How to show that the classes are different?

Answer 1

Let me prove a stronger claim: every two words over $\{a\}$ are inequivalent with respect to your language. What this means is that for every $i \neq j$, there is a word $w \in a^*$ such that either $a^i w \in L$ and $a^j w \notin L$, or vice versa. Since $w \in a^*$, in fact $w = a^k$ for some $k$, and so we need to prove the following:

If $i \neq j$ are natural numbers then there exists a natural number $k$ such that exactly one of $i+k,j+k$ is a power of 3.

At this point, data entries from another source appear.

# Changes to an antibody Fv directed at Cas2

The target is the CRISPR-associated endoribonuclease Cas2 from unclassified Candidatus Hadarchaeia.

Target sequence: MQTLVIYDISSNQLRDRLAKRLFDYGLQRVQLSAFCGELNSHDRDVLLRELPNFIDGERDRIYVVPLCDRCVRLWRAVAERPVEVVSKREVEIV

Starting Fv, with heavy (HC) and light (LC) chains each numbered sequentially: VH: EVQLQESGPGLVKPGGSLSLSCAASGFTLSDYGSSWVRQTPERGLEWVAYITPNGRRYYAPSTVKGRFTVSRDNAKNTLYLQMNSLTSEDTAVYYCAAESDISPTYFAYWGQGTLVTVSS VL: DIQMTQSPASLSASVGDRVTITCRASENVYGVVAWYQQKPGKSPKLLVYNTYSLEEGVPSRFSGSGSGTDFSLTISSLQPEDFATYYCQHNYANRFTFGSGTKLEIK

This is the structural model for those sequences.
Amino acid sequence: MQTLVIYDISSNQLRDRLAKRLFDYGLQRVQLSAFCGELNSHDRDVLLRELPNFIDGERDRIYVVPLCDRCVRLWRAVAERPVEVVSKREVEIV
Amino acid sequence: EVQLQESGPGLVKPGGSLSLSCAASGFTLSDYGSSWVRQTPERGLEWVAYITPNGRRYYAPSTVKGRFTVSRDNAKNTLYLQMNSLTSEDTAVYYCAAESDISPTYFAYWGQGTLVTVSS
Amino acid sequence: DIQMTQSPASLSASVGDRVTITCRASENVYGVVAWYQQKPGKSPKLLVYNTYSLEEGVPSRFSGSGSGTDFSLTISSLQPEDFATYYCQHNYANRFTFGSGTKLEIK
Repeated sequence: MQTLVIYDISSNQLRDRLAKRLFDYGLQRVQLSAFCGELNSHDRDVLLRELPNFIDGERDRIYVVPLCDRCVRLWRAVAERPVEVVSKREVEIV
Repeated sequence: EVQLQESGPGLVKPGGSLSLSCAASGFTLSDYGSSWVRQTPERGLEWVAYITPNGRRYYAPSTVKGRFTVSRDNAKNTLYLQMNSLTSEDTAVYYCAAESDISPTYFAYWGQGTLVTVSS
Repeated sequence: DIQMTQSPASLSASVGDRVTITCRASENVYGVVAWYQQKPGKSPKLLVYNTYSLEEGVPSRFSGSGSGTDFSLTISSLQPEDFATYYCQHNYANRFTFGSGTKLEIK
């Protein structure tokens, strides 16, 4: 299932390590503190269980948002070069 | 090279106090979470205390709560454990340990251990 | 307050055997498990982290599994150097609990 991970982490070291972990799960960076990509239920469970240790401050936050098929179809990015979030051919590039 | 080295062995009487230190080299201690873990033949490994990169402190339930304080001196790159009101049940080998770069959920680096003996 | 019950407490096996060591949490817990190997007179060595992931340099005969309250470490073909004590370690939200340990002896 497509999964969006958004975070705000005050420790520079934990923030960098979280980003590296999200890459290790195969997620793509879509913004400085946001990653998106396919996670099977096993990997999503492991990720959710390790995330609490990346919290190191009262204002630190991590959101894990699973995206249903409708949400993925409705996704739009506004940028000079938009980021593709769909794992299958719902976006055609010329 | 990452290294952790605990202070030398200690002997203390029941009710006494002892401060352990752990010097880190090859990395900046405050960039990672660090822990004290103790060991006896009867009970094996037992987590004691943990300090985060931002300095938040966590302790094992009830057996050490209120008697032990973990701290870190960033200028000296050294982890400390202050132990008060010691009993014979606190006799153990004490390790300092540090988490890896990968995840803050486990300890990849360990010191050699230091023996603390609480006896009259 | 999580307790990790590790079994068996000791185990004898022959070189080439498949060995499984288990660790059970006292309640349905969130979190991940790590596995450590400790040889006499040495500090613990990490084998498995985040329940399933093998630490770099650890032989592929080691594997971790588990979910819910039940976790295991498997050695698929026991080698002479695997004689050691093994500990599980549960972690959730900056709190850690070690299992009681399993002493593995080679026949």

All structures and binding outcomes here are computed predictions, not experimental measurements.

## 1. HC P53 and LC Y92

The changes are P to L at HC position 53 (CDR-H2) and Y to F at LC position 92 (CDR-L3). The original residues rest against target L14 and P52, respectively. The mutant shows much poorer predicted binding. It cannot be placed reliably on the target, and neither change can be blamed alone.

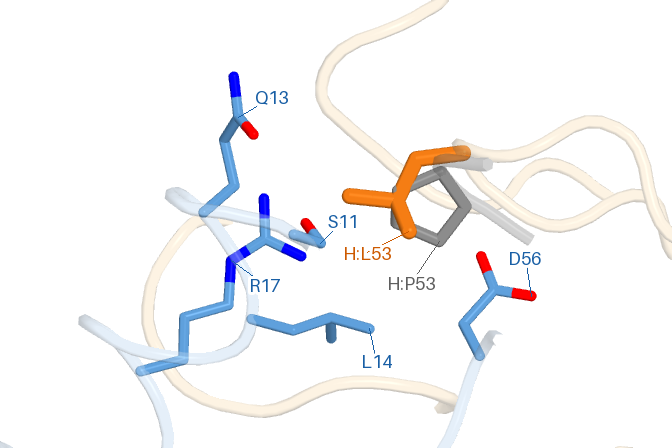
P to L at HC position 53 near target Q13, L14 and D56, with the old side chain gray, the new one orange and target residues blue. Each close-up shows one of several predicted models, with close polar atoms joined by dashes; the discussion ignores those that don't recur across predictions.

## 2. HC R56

Let $a_i$ be the smallest power of 3 which is at least $i$, and define $a_j$ similarly. If $a_i \neq a_j$, say $a_i < a_j$, then we can take $k = a_i$. So suppose $a_i = a_j = a$. Without loss of generality, $i < j$, and so $i+a < j+a$. The next power of 3 after $i+a$ is $3(i+a)$, and after $j+a$ is $3(j+a)$. Let $k = 2i+3a$. Then $i + k$ is a power of 3 by definition, but $j+a < j + k < 3(j+a)$ is not a power of 3.

Answer 2

Here is a simpler proof. We will show that for every $\ell$, the equivalence relation $\equiv_L$ has at least $\ell$ equivalence classes.

Given $\ell$, find $n$ such that $3^{n+1} - 3^n \geq \ell$. Consider the $3^{n+1} - 3^n$ words $a^0,a^1,\ldots,a^{3^{n+1}-1-3^n}$. I claim that they are pairwise inequivalent. Indeed, suppose $0 \leq i < j \leq 3^{n+1} - 1 - 3^n$. Let $k = 3^{n+1} - j$. Then $$ 3^n + 1 \leq k \leq k + i < k + j = 3^{n+1}. $$ In particular, $k + i$ is not a power of 3, whereas $k + j$ is a power of 3. Hence $a^i a^k \notin L$ whereas $a^j a^k \in L$, showing that these $3^{n+1} - 3^n \geq \ell$ are pairwise inequivalent. Hence there are at least $\ell$ equivalence classes.